Entries taken from a collection:
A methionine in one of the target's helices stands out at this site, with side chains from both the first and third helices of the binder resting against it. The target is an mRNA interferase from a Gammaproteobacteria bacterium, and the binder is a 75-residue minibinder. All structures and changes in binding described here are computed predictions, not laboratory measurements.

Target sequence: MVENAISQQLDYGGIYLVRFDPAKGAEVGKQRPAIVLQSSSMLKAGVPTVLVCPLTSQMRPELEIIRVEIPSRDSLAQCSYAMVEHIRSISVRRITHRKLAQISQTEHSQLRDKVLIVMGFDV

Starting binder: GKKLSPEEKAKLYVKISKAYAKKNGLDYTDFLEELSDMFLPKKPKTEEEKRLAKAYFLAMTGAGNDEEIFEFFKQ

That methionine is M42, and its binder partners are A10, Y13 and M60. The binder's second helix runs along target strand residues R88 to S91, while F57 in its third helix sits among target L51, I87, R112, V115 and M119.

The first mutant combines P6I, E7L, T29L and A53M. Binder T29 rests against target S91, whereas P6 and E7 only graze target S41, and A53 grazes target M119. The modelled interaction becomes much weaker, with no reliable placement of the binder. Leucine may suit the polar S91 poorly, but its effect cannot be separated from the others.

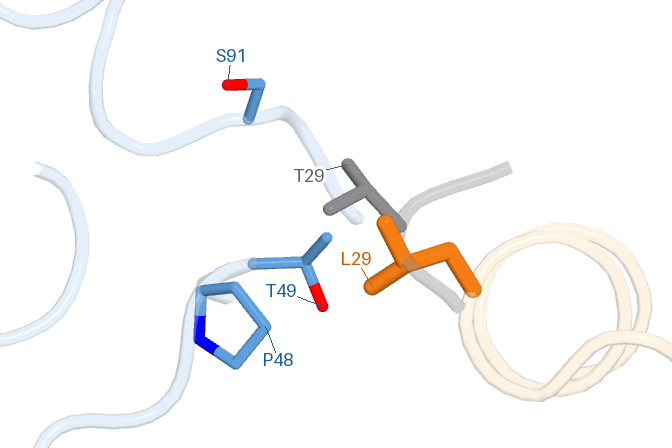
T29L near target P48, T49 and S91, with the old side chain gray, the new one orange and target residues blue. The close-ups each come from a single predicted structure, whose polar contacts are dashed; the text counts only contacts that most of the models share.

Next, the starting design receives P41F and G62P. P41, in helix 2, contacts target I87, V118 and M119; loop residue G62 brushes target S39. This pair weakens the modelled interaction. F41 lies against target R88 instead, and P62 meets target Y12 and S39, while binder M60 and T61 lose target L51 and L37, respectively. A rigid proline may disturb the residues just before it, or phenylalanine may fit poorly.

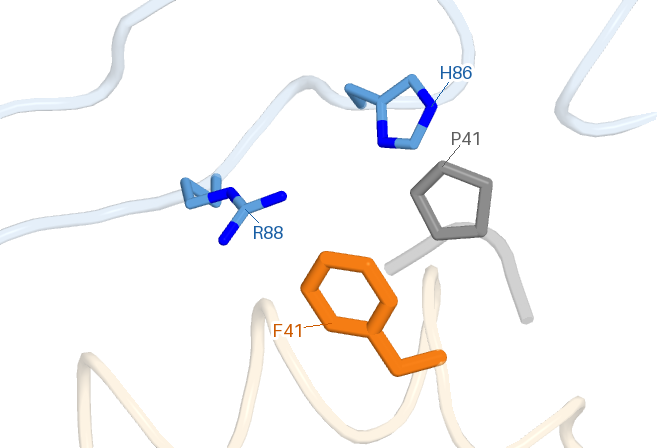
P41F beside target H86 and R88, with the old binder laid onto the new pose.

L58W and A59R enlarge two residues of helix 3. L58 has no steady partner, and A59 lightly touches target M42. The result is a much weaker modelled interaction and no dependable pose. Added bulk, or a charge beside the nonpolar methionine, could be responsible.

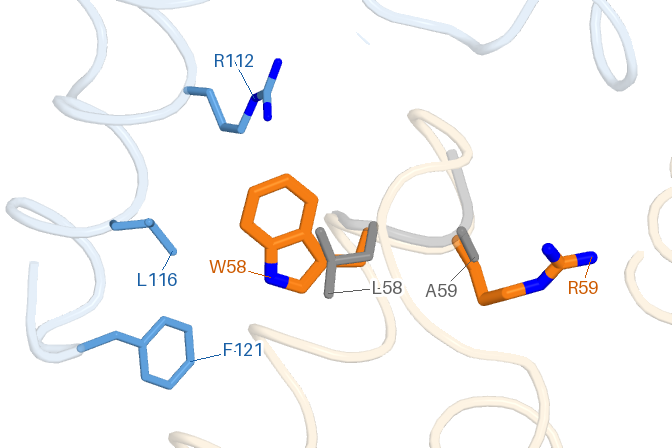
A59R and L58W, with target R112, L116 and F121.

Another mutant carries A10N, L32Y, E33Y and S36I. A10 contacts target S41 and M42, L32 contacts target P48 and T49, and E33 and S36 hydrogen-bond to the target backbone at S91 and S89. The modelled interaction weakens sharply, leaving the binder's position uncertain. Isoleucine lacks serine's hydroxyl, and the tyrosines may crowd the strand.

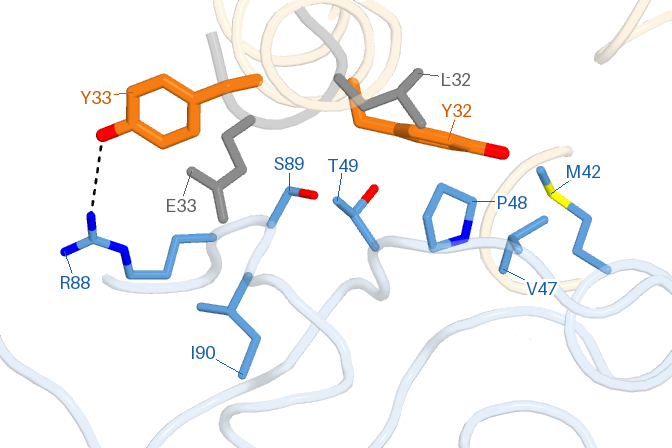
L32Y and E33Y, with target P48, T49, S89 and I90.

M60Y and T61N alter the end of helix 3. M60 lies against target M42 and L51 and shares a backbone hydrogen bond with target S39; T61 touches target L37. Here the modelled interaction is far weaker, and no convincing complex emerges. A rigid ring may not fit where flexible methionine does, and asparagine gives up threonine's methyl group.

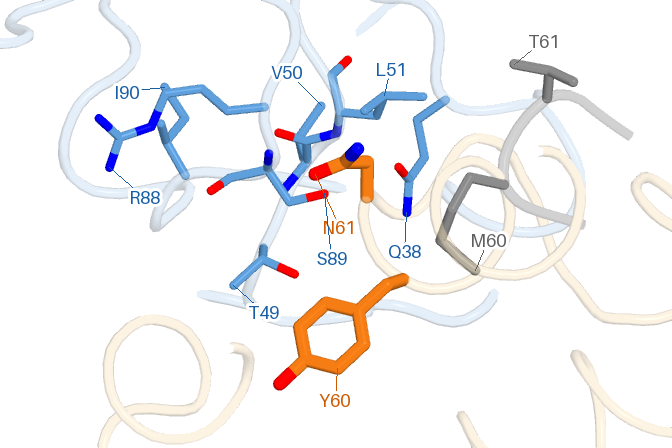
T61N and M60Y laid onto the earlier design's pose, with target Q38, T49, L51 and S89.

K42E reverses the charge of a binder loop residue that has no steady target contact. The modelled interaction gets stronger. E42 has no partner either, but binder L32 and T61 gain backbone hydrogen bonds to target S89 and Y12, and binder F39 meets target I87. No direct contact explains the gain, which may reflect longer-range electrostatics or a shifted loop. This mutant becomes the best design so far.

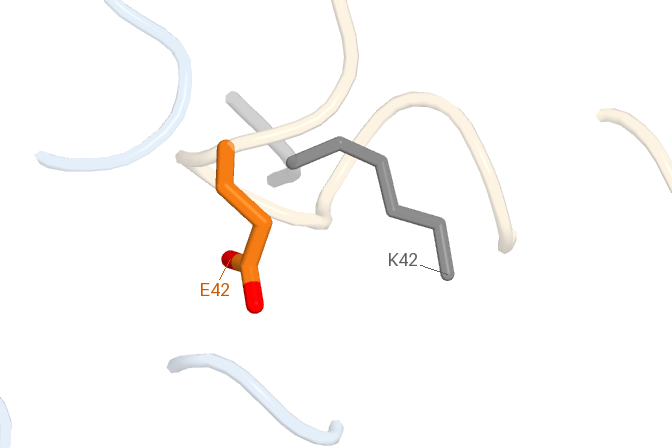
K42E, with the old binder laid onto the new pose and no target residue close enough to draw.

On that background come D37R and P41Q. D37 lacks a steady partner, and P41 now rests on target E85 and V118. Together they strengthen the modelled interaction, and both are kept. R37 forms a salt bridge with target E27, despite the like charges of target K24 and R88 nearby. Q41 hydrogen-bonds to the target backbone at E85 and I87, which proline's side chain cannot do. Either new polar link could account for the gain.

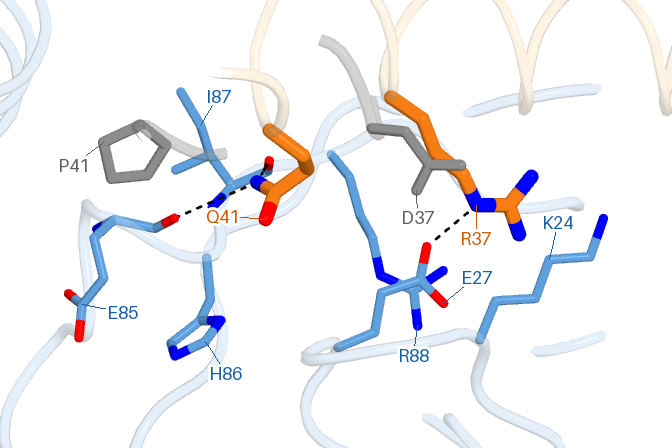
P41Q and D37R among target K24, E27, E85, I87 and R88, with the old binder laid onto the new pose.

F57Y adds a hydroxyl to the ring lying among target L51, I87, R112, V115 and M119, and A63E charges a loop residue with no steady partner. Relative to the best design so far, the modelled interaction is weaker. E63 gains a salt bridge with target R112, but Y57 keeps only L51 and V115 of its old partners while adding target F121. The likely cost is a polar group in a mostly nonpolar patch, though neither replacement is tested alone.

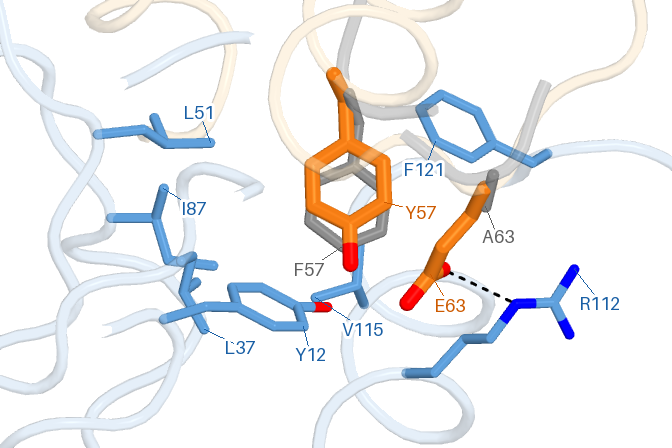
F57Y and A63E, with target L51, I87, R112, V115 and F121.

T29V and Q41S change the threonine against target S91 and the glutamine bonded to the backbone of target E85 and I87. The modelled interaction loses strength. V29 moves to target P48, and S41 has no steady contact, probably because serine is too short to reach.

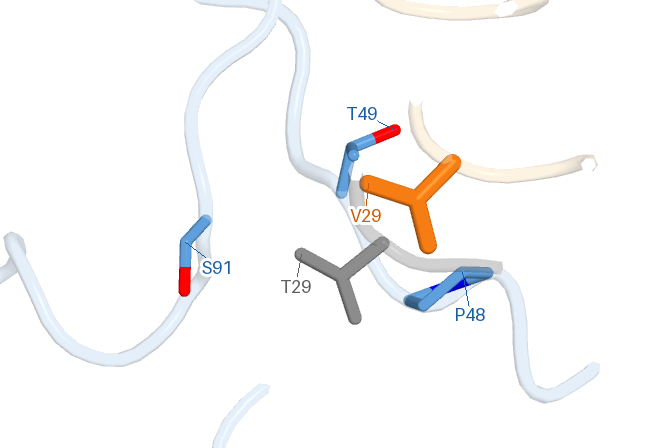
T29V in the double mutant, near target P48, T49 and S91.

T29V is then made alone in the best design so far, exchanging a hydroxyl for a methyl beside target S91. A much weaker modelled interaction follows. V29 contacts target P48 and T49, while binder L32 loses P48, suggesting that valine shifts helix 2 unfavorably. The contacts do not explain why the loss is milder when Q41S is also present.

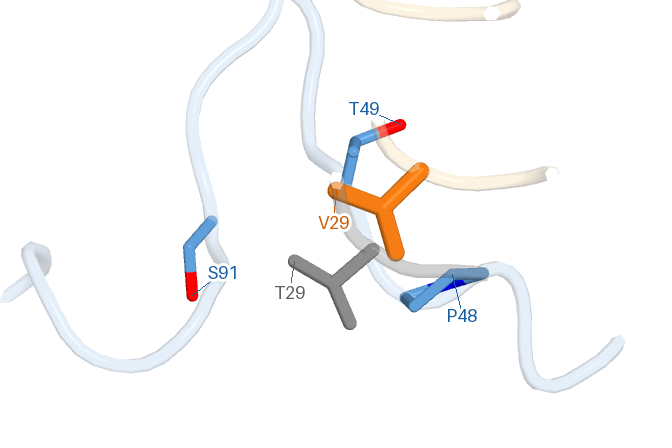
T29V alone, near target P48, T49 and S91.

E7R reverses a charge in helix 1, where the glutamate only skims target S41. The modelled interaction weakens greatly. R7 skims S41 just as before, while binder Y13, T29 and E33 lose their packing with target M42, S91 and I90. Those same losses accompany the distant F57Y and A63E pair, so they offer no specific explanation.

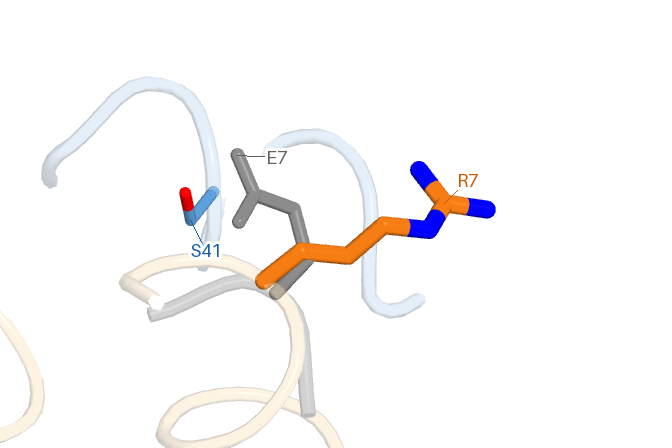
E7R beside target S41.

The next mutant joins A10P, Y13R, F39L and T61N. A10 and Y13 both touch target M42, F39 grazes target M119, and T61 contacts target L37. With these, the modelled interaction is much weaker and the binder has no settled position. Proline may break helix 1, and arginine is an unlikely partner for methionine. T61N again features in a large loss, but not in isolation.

==

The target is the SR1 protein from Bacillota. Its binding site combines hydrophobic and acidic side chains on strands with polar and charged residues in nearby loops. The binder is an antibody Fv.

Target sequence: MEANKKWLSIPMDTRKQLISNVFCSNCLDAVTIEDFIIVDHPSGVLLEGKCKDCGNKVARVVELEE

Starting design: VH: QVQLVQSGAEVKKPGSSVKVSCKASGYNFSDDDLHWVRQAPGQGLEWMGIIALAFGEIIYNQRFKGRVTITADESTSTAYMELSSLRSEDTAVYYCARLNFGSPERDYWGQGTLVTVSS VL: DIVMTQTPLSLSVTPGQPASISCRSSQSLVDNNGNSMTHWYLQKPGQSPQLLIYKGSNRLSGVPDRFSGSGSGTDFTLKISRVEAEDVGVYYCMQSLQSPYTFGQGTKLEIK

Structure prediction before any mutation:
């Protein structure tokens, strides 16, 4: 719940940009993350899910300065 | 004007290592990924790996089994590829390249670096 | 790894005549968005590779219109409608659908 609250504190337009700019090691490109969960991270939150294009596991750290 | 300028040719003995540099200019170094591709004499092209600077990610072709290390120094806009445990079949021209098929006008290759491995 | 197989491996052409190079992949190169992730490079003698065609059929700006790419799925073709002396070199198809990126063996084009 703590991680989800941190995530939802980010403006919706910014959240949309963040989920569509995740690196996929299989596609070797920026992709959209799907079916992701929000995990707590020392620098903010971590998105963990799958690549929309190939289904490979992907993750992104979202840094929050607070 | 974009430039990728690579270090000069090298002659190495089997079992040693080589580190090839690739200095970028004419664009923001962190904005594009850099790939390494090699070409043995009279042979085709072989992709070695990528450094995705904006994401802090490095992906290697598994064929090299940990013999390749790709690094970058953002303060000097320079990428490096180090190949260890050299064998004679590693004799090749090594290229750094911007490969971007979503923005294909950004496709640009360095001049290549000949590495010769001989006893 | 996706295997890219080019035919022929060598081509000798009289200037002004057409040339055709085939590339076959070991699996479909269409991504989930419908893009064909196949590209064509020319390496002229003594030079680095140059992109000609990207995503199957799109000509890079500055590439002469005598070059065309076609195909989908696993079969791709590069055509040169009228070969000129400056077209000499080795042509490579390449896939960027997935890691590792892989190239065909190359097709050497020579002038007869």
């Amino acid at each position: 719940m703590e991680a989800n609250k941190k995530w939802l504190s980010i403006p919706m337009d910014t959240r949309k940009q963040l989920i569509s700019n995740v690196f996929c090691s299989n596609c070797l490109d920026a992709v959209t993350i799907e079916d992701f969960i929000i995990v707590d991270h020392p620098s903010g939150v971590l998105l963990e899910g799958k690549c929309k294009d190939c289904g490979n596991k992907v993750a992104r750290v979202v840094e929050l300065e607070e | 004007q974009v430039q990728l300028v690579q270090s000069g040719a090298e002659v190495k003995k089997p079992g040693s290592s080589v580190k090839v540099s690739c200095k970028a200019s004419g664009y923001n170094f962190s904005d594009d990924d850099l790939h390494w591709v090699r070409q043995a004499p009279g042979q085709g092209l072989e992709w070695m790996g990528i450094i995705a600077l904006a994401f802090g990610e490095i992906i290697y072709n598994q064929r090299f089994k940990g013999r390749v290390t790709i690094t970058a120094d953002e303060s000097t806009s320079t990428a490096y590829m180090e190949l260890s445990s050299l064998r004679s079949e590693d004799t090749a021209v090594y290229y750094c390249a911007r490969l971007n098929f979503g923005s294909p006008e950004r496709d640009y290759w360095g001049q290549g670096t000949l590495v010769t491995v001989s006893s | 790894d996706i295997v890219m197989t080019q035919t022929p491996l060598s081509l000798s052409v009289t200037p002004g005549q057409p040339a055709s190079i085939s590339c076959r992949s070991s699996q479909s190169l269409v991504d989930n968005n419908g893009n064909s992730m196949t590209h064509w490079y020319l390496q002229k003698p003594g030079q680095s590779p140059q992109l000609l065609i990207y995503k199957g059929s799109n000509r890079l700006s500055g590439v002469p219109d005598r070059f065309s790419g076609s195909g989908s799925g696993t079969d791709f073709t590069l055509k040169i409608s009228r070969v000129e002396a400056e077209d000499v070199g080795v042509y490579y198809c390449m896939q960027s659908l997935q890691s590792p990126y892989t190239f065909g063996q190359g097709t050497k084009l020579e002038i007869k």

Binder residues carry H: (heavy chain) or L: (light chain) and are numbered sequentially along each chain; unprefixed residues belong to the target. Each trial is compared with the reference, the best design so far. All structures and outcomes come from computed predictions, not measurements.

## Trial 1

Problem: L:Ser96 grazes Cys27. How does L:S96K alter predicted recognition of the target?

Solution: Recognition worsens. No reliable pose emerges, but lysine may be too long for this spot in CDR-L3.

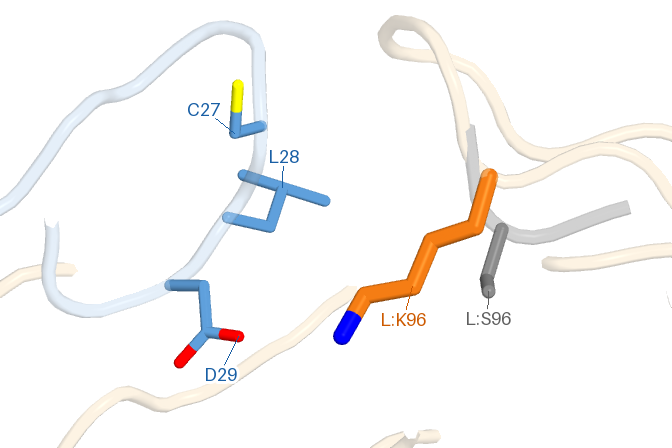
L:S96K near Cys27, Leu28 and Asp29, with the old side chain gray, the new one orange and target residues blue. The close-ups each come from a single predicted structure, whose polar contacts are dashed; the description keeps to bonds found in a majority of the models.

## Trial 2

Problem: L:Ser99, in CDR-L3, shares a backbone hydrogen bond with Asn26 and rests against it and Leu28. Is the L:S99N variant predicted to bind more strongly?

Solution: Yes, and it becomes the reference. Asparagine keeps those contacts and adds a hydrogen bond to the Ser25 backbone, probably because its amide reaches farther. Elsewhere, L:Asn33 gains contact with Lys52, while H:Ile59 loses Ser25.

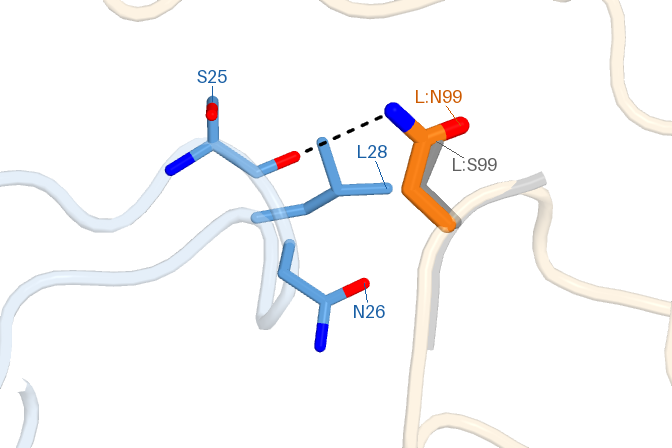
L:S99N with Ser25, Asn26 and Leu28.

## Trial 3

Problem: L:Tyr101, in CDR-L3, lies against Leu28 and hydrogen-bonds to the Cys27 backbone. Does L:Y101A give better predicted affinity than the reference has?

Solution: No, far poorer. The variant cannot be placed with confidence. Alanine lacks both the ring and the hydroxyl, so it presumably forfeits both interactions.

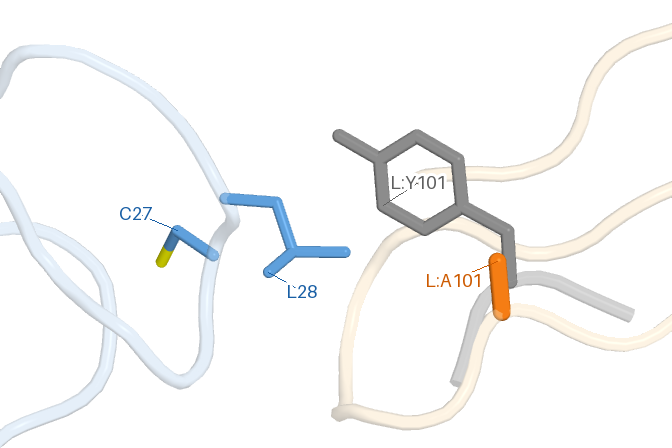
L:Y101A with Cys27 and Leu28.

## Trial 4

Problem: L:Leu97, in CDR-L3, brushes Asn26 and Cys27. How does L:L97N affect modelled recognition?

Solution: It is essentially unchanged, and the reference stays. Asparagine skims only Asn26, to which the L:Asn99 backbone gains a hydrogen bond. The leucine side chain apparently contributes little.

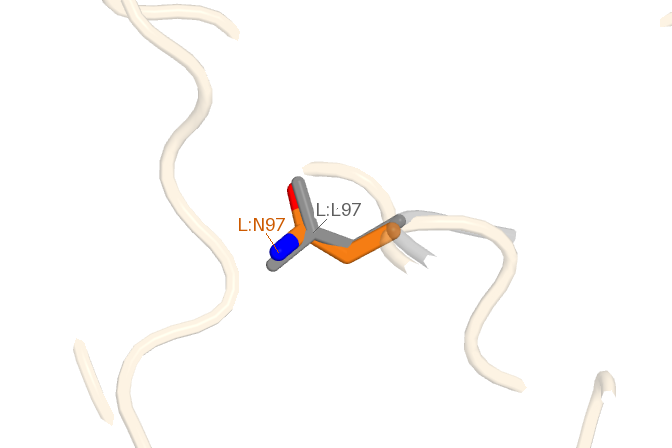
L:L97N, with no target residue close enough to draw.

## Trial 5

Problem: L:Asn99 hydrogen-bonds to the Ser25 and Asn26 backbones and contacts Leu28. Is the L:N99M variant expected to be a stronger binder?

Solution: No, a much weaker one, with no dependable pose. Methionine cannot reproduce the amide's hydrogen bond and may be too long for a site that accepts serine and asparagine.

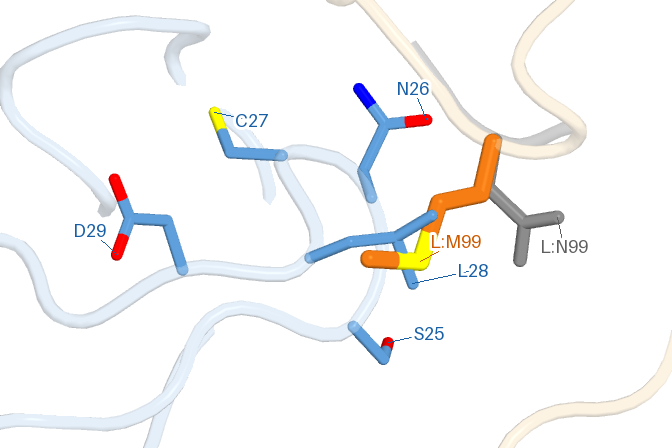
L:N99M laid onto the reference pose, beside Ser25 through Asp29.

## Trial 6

WHAT YOU NEED TO DO: Filter the records above down to the lines that hold the string "binding".

YOUR RESPONSE:
A methionine in one of the target's helices stands out at this site, with side chains from both the first and third helices of the binder resting against it. The target is an mRNA interferase from a Gammaproteobacteria bacterium, and the binder is a 75-residue minibinder. All structures and changes in binding described here are computed predictions, not laboratory measurements.
The target is the SR1 protein from Bacillota. Its binding site combines hydrophobic and acidic side chains on strands with polar and charged residues in nearby loops. The binder is an antibody Fv.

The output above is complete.